To do => Please return every line of the records below that holds the word "Modeller".

*** Task material Section Begins ***

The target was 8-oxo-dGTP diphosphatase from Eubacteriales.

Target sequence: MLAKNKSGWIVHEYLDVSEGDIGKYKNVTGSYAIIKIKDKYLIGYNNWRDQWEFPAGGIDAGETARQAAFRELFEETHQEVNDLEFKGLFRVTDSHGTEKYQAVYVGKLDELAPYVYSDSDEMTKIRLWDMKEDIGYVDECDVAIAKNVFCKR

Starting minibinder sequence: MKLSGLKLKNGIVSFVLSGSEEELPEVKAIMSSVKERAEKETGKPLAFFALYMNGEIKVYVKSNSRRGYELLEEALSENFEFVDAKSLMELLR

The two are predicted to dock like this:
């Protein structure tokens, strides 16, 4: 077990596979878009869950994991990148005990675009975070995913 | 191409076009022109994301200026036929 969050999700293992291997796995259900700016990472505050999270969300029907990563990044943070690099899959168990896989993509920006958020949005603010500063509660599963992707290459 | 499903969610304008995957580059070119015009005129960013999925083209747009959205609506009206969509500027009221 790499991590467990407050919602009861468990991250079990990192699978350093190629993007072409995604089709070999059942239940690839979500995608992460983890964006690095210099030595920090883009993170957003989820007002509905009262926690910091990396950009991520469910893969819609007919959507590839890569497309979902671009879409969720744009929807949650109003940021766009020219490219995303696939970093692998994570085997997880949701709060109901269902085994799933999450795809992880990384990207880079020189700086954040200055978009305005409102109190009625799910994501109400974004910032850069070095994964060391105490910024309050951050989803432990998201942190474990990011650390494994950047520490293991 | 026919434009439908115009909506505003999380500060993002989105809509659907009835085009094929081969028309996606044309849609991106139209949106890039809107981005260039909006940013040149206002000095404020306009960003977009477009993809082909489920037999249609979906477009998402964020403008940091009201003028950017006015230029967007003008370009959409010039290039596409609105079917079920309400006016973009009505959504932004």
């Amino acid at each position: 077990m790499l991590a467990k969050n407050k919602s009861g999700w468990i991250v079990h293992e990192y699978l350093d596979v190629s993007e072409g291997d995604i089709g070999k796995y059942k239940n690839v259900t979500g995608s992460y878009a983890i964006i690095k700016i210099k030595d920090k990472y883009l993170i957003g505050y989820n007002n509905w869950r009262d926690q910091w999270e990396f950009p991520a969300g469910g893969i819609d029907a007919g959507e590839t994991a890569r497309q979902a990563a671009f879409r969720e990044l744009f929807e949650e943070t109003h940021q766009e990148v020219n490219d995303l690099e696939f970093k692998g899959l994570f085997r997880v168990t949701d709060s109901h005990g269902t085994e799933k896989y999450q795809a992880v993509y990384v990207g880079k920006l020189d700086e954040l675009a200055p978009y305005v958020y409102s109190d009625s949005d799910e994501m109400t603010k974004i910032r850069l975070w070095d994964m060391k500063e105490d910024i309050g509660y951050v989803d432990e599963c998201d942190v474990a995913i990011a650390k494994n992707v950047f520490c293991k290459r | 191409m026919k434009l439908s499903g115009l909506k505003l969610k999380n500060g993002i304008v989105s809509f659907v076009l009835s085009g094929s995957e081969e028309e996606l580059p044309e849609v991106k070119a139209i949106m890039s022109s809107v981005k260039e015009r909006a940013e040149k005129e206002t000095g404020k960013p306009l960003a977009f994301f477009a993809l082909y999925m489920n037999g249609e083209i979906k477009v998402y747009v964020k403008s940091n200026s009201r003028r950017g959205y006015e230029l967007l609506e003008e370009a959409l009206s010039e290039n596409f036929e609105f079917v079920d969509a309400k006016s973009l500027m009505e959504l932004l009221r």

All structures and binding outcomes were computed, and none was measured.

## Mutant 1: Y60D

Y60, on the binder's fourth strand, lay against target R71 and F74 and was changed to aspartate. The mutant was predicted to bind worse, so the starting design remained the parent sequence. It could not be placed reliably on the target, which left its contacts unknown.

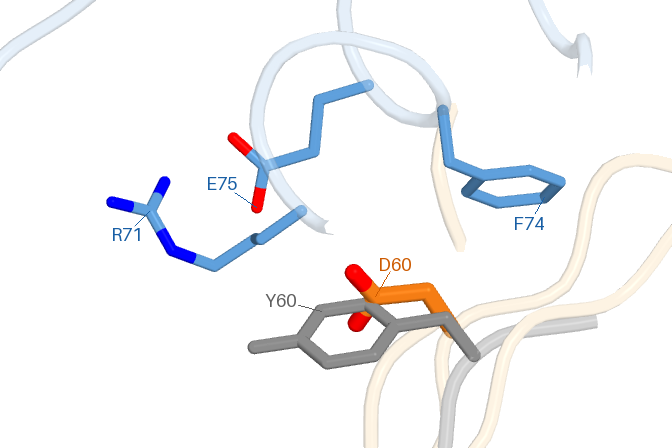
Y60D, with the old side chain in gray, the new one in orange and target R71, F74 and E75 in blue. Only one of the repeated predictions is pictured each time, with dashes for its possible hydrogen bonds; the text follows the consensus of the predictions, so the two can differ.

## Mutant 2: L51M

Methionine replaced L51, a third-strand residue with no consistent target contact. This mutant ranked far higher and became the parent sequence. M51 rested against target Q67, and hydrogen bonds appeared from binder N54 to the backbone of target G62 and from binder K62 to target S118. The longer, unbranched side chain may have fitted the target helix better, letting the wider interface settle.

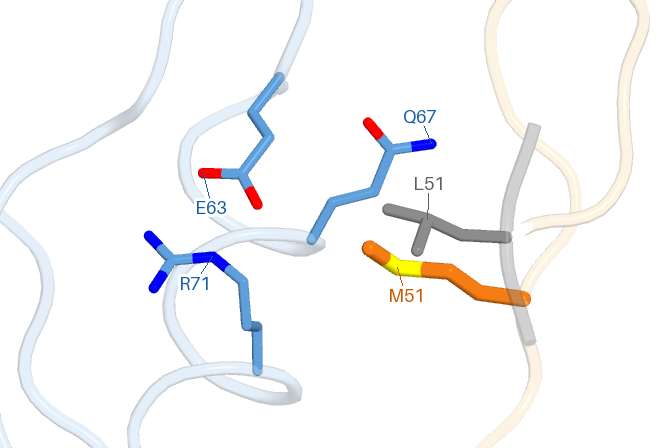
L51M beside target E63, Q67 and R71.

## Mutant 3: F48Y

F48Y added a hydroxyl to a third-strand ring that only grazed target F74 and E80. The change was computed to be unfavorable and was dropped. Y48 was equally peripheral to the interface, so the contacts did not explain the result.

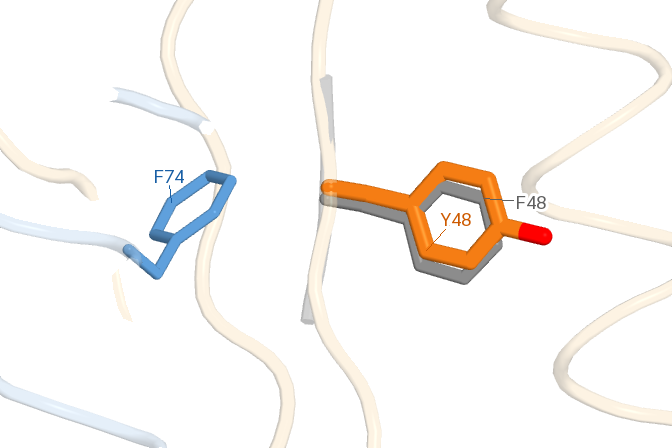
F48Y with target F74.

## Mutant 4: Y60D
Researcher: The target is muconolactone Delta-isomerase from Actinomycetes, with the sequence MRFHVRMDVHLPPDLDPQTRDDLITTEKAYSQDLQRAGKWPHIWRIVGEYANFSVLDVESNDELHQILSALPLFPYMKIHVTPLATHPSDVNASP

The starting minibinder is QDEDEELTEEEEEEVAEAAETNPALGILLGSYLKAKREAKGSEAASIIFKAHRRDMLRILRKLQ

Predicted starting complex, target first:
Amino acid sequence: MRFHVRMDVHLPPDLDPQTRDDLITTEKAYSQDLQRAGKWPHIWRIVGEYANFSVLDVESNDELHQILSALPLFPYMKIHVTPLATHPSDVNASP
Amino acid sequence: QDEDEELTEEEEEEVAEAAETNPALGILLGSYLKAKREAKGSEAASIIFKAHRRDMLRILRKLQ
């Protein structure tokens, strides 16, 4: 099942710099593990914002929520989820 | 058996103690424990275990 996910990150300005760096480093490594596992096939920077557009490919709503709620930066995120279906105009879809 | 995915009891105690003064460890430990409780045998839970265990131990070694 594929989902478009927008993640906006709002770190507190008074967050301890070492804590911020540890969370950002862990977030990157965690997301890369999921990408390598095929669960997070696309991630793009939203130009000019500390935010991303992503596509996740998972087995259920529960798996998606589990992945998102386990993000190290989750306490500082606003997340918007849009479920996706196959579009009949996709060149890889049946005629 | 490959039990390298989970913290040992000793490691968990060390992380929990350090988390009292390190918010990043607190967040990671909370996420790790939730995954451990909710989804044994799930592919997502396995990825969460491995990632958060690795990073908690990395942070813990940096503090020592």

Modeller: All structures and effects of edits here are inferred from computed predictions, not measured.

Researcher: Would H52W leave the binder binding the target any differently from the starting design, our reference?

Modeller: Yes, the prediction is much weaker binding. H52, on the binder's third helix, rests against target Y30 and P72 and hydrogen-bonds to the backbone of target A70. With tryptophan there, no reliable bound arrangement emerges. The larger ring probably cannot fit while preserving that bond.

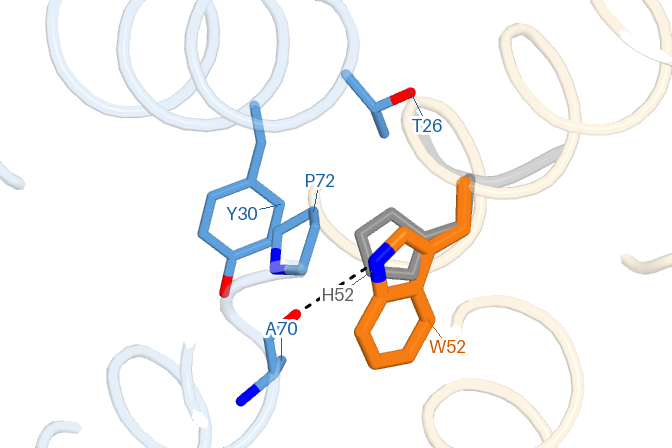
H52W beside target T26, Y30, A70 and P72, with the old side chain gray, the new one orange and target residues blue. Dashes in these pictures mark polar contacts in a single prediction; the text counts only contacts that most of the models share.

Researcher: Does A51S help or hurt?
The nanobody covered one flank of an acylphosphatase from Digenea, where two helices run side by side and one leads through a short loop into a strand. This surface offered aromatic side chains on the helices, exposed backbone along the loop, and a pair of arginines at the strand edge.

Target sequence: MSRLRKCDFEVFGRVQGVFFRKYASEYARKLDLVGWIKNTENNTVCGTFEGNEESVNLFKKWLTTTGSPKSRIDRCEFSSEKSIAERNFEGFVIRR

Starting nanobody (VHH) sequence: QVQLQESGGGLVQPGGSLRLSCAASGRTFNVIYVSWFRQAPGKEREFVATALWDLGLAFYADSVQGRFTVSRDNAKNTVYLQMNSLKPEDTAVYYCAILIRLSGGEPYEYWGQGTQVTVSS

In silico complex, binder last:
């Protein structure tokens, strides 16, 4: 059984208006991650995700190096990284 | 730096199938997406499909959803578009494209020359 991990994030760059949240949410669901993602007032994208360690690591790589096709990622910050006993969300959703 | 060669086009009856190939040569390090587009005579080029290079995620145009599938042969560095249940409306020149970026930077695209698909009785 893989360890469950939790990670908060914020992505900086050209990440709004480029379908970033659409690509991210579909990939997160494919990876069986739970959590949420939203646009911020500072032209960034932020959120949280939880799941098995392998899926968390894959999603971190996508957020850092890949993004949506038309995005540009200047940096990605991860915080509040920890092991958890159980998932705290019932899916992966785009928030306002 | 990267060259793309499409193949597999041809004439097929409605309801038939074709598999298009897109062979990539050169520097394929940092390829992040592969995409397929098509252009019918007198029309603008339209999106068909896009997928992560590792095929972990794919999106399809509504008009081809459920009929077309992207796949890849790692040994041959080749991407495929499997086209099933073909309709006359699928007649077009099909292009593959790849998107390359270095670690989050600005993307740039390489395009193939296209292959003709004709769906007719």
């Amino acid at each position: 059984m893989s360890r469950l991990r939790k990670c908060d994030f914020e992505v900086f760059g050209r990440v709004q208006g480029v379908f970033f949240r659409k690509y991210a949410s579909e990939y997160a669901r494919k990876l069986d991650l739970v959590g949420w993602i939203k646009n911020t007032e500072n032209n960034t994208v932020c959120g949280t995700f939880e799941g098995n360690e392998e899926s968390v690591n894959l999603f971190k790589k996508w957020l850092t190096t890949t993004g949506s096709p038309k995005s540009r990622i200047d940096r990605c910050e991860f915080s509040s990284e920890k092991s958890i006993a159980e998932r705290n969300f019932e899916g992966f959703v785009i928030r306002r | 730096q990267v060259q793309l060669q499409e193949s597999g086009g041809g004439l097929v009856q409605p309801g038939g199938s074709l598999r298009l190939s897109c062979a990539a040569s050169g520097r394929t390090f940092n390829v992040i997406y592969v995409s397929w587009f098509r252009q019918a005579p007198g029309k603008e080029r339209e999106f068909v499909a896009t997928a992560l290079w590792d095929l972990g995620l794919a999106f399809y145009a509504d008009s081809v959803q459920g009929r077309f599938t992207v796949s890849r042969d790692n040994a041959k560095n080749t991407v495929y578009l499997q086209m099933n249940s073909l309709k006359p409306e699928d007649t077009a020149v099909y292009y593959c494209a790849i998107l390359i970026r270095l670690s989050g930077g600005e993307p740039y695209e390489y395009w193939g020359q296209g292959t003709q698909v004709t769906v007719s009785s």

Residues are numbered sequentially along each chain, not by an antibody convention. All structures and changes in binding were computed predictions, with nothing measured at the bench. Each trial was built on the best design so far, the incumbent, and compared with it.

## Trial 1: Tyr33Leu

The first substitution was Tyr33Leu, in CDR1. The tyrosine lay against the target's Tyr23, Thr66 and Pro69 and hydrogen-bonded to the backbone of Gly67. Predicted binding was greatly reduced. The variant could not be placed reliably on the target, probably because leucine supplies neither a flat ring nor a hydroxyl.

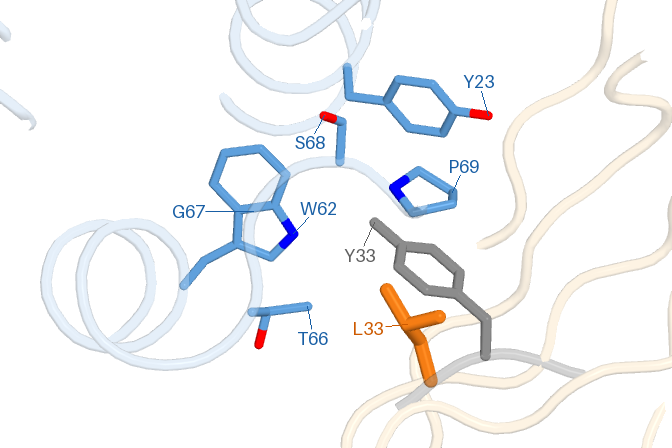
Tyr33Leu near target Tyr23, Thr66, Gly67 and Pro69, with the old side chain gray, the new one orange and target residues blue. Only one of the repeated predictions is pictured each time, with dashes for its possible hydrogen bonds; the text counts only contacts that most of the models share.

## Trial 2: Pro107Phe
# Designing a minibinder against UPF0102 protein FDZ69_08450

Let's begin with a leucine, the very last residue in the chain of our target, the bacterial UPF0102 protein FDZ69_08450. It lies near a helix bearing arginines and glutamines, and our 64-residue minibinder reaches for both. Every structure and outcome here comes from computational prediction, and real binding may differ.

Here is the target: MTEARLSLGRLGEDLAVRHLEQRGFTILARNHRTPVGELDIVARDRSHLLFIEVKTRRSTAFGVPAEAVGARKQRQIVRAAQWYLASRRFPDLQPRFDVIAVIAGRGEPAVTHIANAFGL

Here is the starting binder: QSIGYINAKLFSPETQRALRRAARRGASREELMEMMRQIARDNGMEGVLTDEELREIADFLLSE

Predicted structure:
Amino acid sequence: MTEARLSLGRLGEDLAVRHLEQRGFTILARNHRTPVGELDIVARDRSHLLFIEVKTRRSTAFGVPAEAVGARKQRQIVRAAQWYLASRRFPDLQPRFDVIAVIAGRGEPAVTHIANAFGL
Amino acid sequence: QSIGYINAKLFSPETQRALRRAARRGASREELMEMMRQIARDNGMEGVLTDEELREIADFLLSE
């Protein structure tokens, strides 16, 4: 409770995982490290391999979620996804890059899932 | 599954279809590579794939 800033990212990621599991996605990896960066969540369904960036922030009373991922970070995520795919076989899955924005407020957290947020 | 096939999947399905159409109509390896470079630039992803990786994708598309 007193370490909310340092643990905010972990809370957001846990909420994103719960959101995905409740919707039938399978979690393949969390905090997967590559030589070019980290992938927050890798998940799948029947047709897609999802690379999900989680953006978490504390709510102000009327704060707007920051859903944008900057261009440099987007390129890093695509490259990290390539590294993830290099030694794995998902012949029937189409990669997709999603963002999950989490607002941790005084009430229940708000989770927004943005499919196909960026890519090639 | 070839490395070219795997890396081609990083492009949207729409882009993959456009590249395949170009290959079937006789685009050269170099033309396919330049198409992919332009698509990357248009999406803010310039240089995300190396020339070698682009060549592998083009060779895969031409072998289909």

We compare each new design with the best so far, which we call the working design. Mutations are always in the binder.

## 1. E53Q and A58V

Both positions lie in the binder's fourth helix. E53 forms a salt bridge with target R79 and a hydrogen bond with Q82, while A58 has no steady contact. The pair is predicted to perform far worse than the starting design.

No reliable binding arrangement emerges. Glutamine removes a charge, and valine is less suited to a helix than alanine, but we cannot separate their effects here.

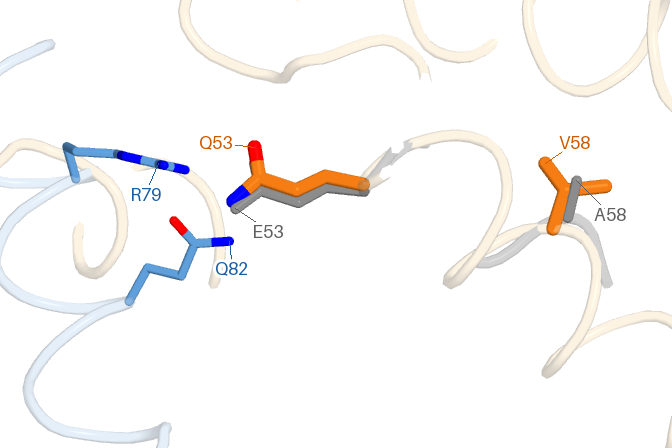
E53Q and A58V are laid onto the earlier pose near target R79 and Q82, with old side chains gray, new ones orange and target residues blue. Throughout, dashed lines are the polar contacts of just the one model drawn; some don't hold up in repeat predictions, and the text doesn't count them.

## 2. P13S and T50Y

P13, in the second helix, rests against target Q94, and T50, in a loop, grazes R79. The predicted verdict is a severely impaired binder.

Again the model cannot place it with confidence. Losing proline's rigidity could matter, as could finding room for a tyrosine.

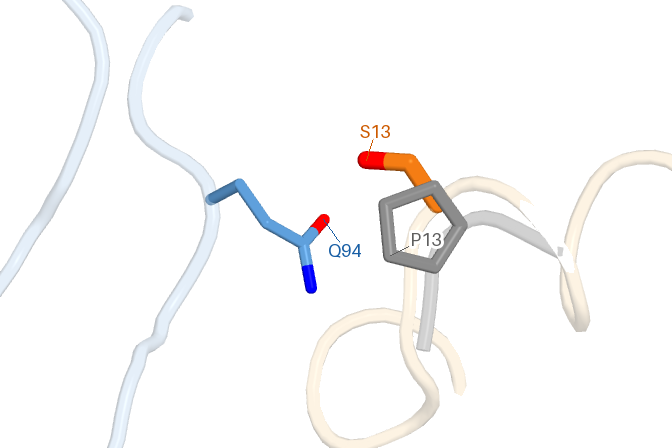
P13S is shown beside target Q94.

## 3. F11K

*** Task material Section Ends ***

Solution to the problem =>
Modeller: All structures and effects of edits here are inferred from computed predictions, not measured.
Modeller: Yes, the prediction is much weaker binding. H52, on the binder's third helix, rests against target Y30 and P72 and hydrogen-bonds to the backbone of target A70. With tryptophan there, no reliable bound arrangement emerges. The larger ring probably cannot fit while preserving that bond.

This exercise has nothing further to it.